Stored records
++++++++

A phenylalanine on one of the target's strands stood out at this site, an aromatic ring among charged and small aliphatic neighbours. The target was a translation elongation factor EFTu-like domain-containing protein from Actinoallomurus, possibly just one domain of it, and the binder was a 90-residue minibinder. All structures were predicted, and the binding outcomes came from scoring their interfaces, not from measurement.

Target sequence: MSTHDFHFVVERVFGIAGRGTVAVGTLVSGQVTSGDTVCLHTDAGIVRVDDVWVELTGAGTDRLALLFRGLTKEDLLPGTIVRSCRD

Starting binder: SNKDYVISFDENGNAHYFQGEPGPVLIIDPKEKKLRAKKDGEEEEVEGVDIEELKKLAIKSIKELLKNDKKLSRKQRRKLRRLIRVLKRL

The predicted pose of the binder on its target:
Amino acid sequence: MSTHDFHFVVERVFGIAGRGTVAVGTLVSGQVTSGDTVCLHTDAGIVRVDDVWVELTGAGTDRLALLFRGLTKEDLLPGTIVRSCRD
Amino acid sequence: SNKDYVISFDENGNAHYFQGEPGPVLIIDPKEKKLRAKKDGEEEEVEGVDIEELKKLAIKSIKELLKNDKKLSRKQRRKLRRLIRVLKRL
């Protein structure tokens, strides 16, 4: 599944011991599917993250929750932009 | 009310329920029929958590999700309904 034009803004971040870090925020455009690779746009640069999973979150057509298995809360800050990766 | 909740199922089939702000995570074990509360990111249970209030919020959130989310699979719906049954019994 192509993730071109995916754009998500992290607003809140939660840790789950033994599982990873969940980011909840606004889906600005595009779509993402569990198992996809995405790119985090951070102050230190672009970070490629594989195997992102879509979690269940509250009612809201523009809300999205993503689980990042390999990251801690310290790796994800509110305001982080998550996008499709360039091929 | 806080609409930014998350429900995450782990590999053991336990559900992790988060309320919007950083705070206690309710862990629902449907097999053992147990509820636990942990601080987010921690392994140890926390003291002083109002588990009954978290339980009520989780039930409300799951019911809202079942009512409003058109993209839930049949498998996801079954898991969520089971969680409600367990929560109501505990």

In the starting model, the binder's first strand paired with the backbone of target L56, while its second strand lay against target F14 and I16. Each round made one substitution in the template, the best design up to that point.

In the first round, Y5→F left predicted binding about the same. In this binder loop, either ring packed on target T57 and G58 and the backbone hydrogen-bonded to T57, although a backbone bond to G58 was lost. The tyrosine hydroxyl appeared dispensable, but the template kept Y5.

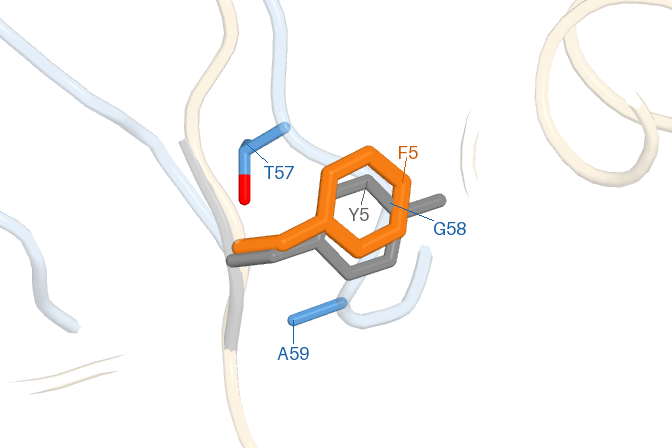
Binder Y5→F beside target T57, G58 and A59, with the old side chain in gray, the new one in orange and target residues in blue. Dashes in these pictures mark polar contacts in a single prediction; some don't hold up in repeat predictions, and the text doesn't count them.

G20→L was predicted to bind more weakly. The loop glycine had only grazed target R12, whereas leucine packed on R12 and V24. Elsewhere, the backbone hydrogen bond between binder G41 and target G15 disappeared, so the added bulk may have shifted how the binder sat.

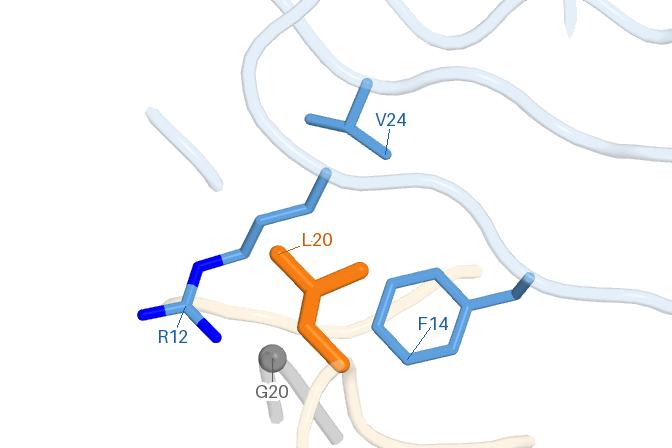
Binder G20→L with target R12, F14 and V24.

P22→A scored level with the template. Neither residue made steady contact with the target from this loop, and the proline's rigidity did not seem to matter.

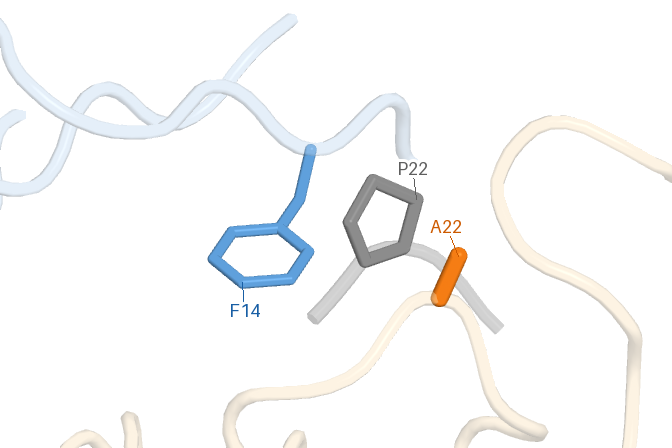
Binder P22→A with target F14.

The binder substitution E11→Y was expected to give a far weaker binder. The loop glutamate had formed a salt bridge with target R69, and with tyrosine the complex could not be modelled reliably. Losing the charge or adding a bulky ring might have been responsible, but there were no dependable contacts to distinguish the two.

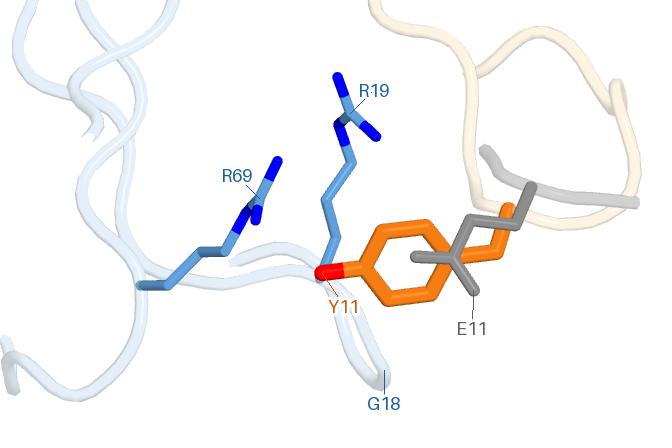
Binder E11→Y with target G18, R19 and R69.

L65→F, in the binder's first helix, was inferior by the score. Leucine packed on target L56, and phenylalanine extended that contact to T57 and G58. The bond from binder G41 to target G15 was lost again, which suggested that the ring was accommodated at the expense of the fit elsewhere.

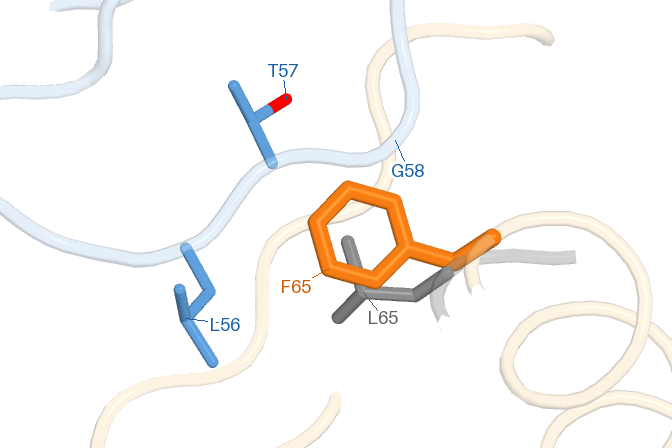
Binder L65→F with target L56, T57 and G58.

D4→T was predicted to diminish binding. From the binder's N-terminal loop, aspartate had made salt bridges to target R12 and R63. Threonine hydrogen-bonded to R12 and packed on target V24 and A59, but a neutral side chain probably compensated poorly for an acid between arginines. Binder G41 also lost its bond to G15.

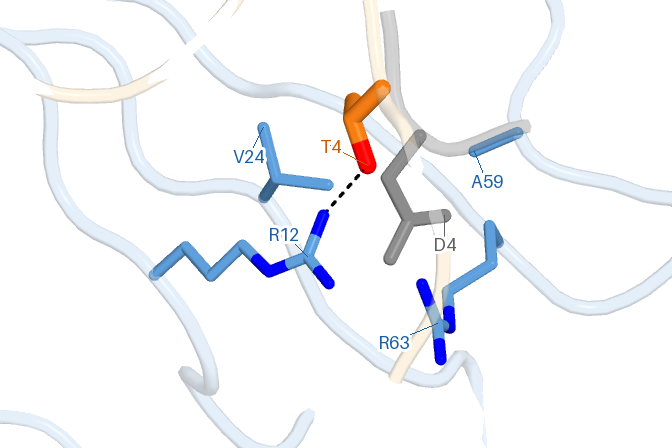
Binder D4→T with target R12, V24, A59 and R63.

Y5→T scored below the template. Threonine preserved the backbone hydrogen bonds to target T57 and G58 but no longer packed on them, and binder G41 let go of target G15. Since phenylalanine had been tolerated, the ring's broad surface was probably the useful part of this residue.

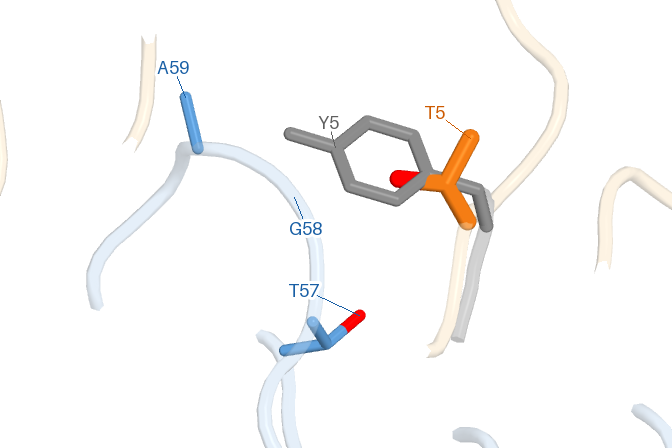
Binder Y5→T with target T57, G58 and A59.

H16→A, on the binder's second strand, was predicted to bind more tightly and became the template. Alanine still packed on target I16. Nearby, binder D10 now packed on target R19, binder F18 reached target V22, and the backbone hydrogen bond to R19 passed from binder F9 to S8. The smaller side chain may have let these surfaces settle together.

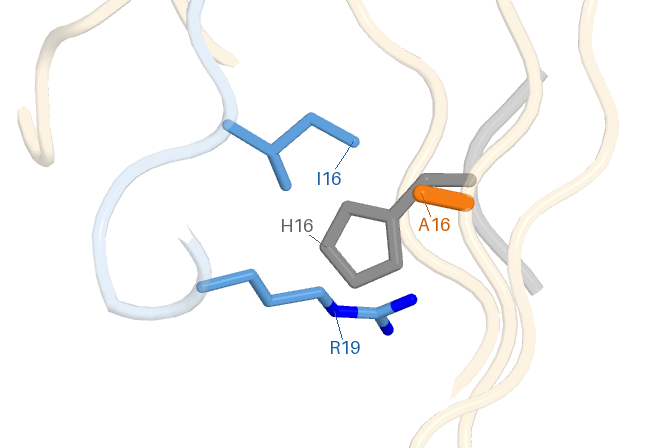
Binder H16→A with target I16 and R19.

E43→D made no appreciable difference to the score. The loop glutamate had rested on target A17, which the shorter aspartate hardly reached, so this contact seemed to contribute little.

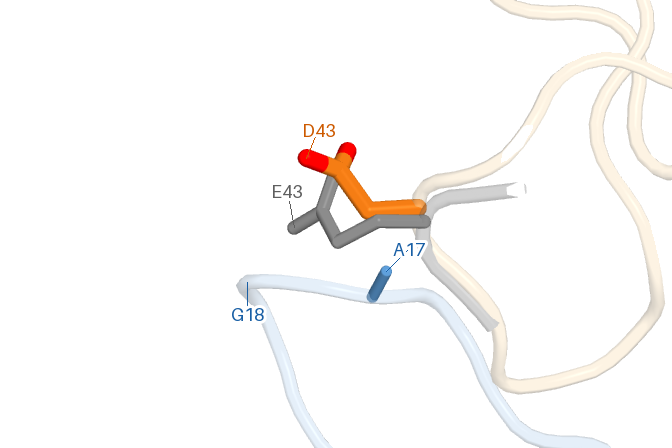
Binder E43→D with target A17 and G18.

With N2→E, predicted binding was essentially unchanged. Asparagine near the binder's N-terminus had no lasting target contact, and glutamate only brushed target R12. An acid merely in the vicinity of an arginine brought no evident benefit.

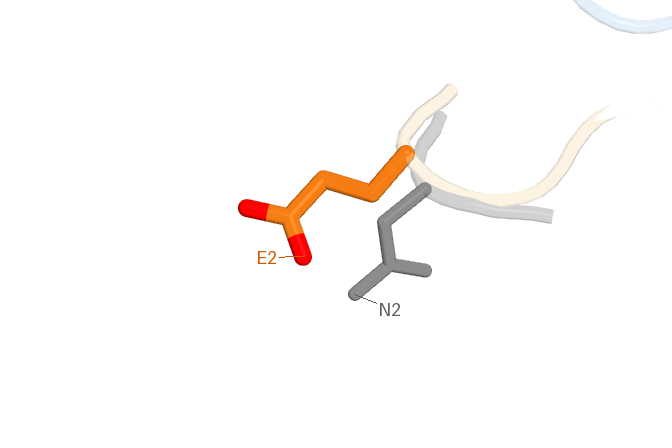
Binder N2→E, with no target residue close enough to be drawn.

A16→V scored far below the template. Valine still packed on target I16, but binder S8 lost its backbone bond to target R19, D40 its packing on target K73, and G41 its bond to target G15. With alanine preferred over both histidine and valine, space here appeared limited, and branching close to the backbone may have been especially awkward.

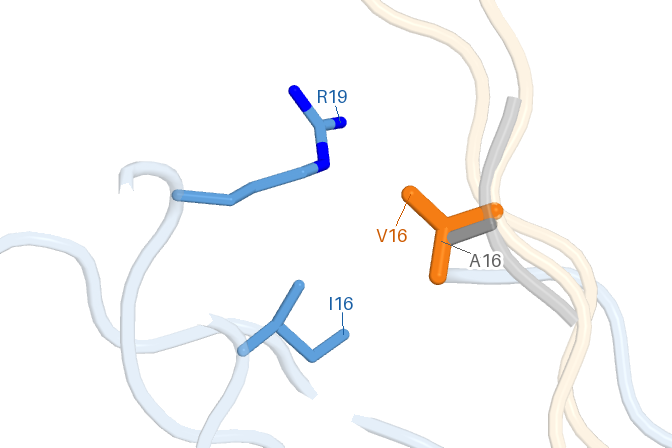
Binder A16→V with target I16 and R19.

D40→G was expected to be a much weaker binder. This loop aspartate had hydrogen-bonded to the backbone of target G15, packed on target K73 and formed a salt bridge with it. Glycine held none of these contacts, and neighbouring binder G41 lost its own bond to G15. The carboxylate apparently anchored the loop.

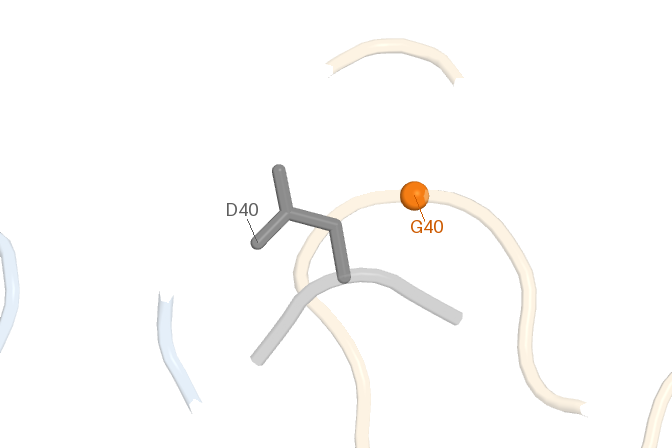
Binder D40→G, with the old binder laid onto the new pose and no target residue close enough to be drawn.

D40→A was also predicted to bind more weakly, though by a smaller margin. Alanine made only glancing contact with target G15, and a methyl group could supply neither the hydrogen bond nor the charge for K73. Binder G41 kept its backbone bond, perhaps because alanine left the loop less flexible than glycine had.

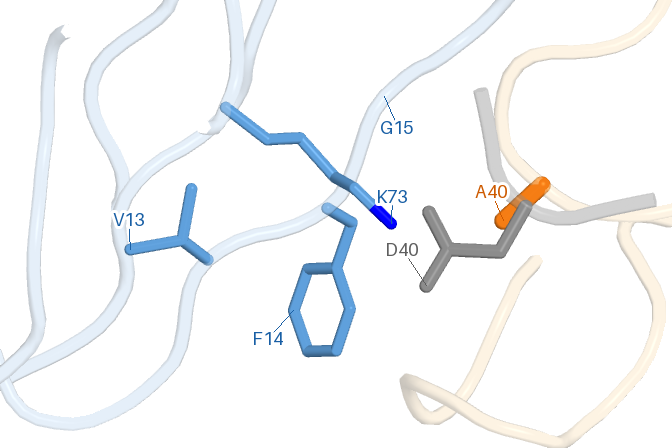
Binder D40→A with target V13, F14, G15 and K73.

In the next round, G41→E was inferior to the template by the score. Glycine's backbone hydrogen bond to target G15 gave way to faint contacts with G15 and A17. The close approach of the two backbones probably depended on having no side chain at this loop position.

++++++++

HOW TO COMPLETE THIS TASK:
Please give back only the lines between the first line of the entries and the line with "structure tokens, strides", both ends included, word for word.

TASK OUTPUT:
A phenylalanine on one of the target's strands stood out at this site, an aromatic ring among charged and small aliphatic neighbours. The target was a translation elongation factor EFTu-like domain-containing protein from Actinoallomurus, possibly just one domain of it, and the binder was a 90-residue minibinder. All structures were predicted, and the binding outcomes came from scoring their interfaces, not from measurement.

Target sequence: MSTHDFHFVVERVFGIAGRGTVAVGTLVSGQVTSGDTVCLHTDAGIVRVDDVWVELTGAGTDRLALLFRGLTKEDLLPGTIVRSCRD

Starting binder: SNKDYVISFDENGNAHYFQGEPGPVLIIDPKEKKLRAKKDGEEEEVEGVDIEELKKLAIKSIKELLKNDKKLSRKQRRKLRRLIRVLKRL

The predicted pose of the binder on its target:
Amino acid sequence: MSTHDFHFVVERVFGIAGRGTVAVGTLVSGQVTSGDTVCLHTDAGIVRVDDVWVELTGAGTDRLALLFRGLTKEDLLPGTIVRSCRD
Amino acid sequence: SNKDYVISFDENGNAHYFQGEPGPVLIIDPKEKKLRAKKDGEEEEVEGVDIEELKKLAIKSIKELLKNDKKLSRKQRRKLRRLIRVLKRL
């Protein structure tokens, strides 16, 4: 599944011991599917993250929750932009 | 009310329920029929958590999700309904 034009803004971040870090925020455009690779746009640069999973979150057509298995809360800050990766 | 909740199922089939702000995570074990509360990111249970209030919020959130989310699979719906049954019994 192509993730071109995916754009998500992290607003809140939660840790789950033994599982990873969940980011909840606004889906600005595009779509993402569990198992996809995405790119985090951070102050230190672009970070490629594989195997992102879509979690269940509250009612809201523009809300999205993503689980990042390999990251801690310290790796994800509110305001982080998550996008499709360039091929 | 806080609409930014998350429900995450782990590999053991336990559900992790988060309320919007950083705070206690309710862990629902449907097999053992147990509820636990942990601080987010921690392994140890926390003291002083109002588990009954978290339980009520989780039930409300799951019911809202079942009512409003058109993209839930049949498998996801079954898991969520089971969680409600367990929560109501505990």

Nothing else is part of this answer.